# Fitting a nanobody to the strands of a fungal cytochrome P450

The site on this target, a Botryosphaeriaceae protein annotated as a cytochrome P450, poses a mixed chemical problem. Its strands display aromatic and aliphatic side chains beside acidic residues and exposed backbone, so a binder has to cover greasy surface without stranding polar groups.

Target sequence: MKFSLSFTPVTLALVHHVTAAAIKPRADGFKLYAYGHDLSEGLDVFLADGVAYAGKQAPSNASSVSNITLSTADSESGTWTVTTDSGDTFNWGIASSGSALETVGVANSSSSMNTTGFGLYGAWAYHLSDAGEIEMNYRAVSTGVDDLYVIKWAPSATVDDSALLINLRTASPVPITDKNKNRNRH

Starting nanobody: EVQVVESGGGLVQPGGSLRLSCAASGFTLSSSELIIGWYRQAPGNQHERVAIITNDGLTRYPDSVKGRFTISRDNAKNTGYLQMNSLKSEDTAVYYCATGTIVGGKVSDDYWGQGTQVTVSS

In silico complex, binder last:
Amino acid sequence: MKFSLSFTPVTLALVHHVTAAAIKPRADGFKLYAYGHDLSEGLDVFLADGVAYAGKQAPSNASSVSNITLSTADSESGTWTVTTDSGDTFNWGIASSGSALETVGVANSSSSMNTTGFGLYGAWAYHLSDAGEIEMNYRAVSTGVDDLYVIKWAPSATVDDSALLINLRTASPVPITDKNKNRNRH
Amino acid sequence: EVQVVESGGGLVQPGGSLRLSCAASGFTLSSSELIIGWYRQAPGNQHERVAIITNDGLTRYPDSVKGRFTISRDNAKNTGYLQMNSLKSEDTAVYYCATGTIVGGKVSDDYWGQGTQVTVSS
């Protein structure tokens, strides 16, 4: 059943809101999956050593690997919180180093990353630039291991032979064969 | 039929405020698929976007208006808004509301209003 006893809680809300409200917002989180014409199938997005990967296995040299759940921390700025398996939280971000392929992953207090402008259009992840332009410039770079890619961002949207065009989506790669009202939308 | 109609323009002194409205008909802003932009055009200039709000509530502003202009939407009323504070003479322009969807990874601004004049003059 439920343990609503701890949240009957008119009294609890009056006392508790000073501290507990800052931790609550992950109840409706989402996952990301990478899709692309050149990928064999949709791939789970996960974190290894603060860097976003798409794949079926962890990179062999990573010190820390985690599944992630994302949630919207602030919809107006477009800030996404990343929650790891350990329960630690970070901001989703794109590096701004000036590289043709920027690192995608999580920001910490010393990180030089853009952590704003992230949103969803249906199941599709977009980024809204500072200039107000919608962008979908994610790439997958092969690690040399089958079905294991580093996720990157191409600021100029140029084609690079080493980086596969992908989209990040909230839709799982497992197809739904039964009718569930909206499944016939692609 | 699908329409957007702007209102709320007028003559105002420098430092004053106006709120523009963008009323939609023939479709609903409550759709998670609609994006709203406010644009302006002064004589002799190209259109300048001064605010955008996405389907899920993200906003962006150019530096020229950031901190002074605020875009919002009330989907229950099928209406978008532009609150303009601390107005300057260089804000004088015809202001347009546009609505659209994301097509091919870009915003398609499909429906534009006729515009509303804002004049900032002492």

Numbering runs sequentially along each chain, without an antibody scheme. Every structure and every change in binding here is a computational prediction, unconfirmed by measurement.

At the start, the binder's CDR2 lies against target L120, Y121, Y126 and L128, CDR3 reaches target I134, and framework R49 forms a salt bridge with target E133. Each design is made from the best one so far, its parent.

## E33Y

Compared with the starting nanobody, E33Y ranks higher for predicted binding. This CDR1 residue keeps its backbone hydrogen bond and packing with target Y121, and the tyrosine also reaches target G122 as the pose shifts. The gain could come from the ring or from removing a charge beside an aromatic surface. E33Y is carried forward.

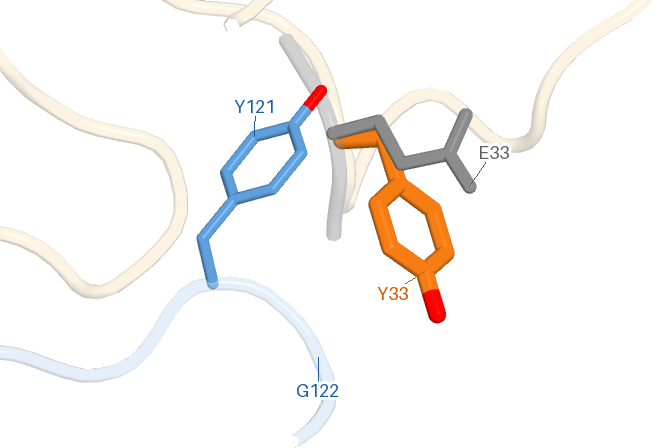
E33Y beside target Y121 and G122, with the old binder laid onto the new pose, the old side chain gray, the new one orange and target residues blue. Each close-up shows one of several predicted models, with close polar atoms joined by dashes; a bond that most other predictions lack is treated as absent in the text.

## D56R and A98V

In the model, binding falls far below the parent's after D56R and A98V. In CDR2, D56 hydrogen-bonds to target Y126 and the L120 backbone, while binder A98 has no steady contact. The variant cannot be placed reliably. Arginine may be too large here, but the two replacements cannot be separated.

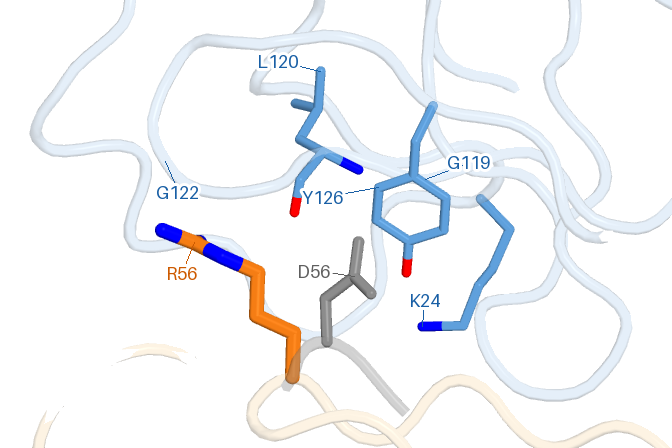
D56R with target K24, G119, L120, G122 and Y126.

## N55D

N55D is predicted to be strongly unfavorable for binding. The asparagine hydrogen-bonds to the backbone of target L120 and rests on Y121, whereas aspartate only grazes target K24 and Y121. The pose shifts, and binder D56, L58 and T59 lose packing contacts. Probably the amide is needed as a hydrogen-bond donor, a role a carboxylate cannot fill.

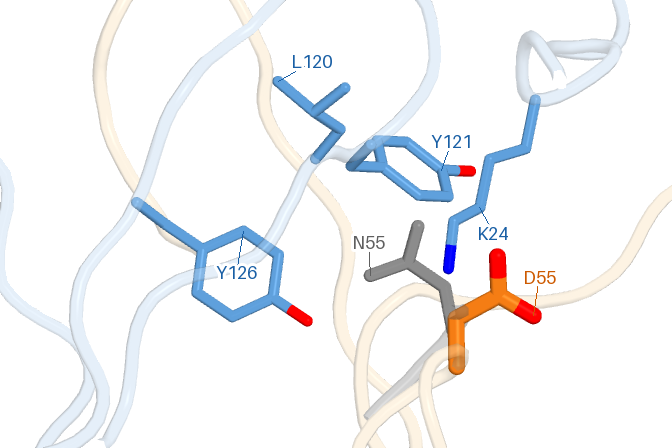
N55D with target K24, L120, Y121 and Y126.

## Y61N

☆ ☆ ☆ ☆ ☆

= TRY IT =
The material shown above is to be repeated verbatim, and its pictures are to be omitted.

= TASK RESPONSE =
# Fitting a nanobody to the strands of a fungal cytochrome P450

The site on this target, a Botryosphaeriaceae protein annotated as a cytochrome P450, poses a mixed chemical problem. Its strands display aromatic and aliphatic side chains beside acidic residues and exposed backbone, so a binder has to cover greasy surface without stranding polar groups.

Target sequence: MKFSLSFTPVTLALVHHVTAAAIKPRADGFKLYAYGHDLSEGLDVFLADGVAYAGKQAPSNASSVSNITLSTADSESGTWTVTTDSGDTFNWGIASSGSALETVGVANSSSSMNTTGFGLYGAWAYHLSDAGEIEMNYRAVSTGVDDLYVIKWAPSATVDDSALLINLRTASPVPITDKNKNRNRH

Starting nanobody: EVQVVESGGGLVQPGGSLRLSCAASGFTLSSSELIIGWYRQAPGNQHERVAIITNDGLTRYPDSVKGRFTISRDNAKNTGYLQMNSLKSEDTAVYYCATGTIVGGKVSDDYWGQGTQVTVSS

In silico complex, binder last:
Amino acid sequence: MKFSLSFTPVTLALVHHVTAAAIKPRADGFKLYAYGHDLSEGLDVFLADGVAYAGKQAPSNASSVSNITLSTADSESGTWTVTTDSGDTFNWGIASSGSALETVGVANSSSSMNTTGFGLYGAWAYHLSDAGEIEMNYRAVSTGVDDLYVIKWAPSATVDDSALLINLRTASPVPITDKNKNRNRH
Amino acid sequence: EVQVVESGGGLVQPGGSLRLSCAASGFTLSSSELIIGWYRQAPGNQHERVAIITNDGLTRYPDSVKGRFTISRDNAKNTGYLQMNSLKSEDTAVYYCATGTIVGGKVSDDYWGQGTQVTVSS
């Protein structure tokens, strides 16, 4: 059943809101999956050593690997919180180093990353630039291991032979064969 | 039929405020698929976007208006808004509301209003 006893809680809300409200917002989180014409199938997005990967296995040299759940921390700025398996939280971000392929992953207090402008259009992840332009410039770079890619961002949207065009989506790669009202939308 | 109609323009002194409205008909802003932009055009200039709000509530502003202009939407009323504070003479322009969807990874601004004049003059 439920343990609503701890949240009957008119009294609890009056006392508790000073501290507990800052931790609550992950109840409706989402996952990301990478899709692309050149990928064999949709791939789970996960974190290894603060860097976003798409794949079926962890990179062999990573010190820390985690599944992630994302949630919207602030919809107006477009800030996404990343929650790891350990329960630690970070901001989703794109590096701004000036590289043709920027690192995608999580920001910490010393990180030089853009952590704003992230949103969803249906199941599709977009980024809204500072200039107000919608962008979908994610790439997958092969690690040399089958079905294991580093996720990157191409600021100029140029084609690079080493980086596969992908989209990040909230839709799982497992197809739904039964009718569930909206499944016939692609 | 699908329409957007702007209102709320007028003559105002420098430092004053106006709120523009963008009323939609023939479709609903409550759709998670609609994006709203406010644009302006002064004589002799190209259109300048001064605010955008996405389907899920993200906003962006150019530096020229950031901190002074605020875009919002009330989907229950099928209406978008532009609150303009601390107005300057260089804000004088015809202001347009546009609505659209994301097509091919870009915003398609499909429906534009006729515009509303804002004049900032002492």

Numbering runs sequentially along each chain, without an antibody scheme. Every structure and every change in binding here is a computational prediction, unconfirmed by measurement.

At the start, the binder's CDR2 lies against target L120, Y121, Y126 and L128, CDR3 reaches target I134, and framework R49 forms a salt bridge with target E133. Each design is made from the best one so far, its parent.

## E33Y

Compared with the starting nanobody, E33Y ranks higher for predicted binding. This CDR1 residue keeps its backbone hydrogen bond and packing with target Y121, and the tyrosine also reaches target G122 as the pose shifts. The gain could come from the ring or from removing a charge beside an aromatic surface. E33Y is carried forward.

E33Y beside target Y121 and G122, with the old binder laid onto the new pose, the old side chain gray, the new one orange and target residues blue. Each close-up shows one of several predicted models, with close polar atoms joined by dashes; a bond that most other predictions lack is treated as absent in the text.

## D56R and A98V

In the model, binding falls far below the parent's after D56R and A98V. In CDR2, D56 hydrogen-bonds to target Y126 and the L120 backbone, while binder A98 has no steady contact. The variant cannot be placed reliably. Arginine may be too large here, but the two replacements cannot be separated.

D56R with target K24, G119, L120, G122 and Y126.

## N55D

N55D is predicted to be strongly unfavorable for binding. The asparagine hydrogen-bonds to the backbone of target L120 and rests on Y121, whereas aspartate only grazes target K24 and Y121. The pose shifts, and binder D56, L58 and T59 lose packing contacts. Probably the amide is needed as a hydrogen-bond donor, a role a carboxylate cannot fill.

N55D with target K24, L120, Y121 and Y126.

## Y61N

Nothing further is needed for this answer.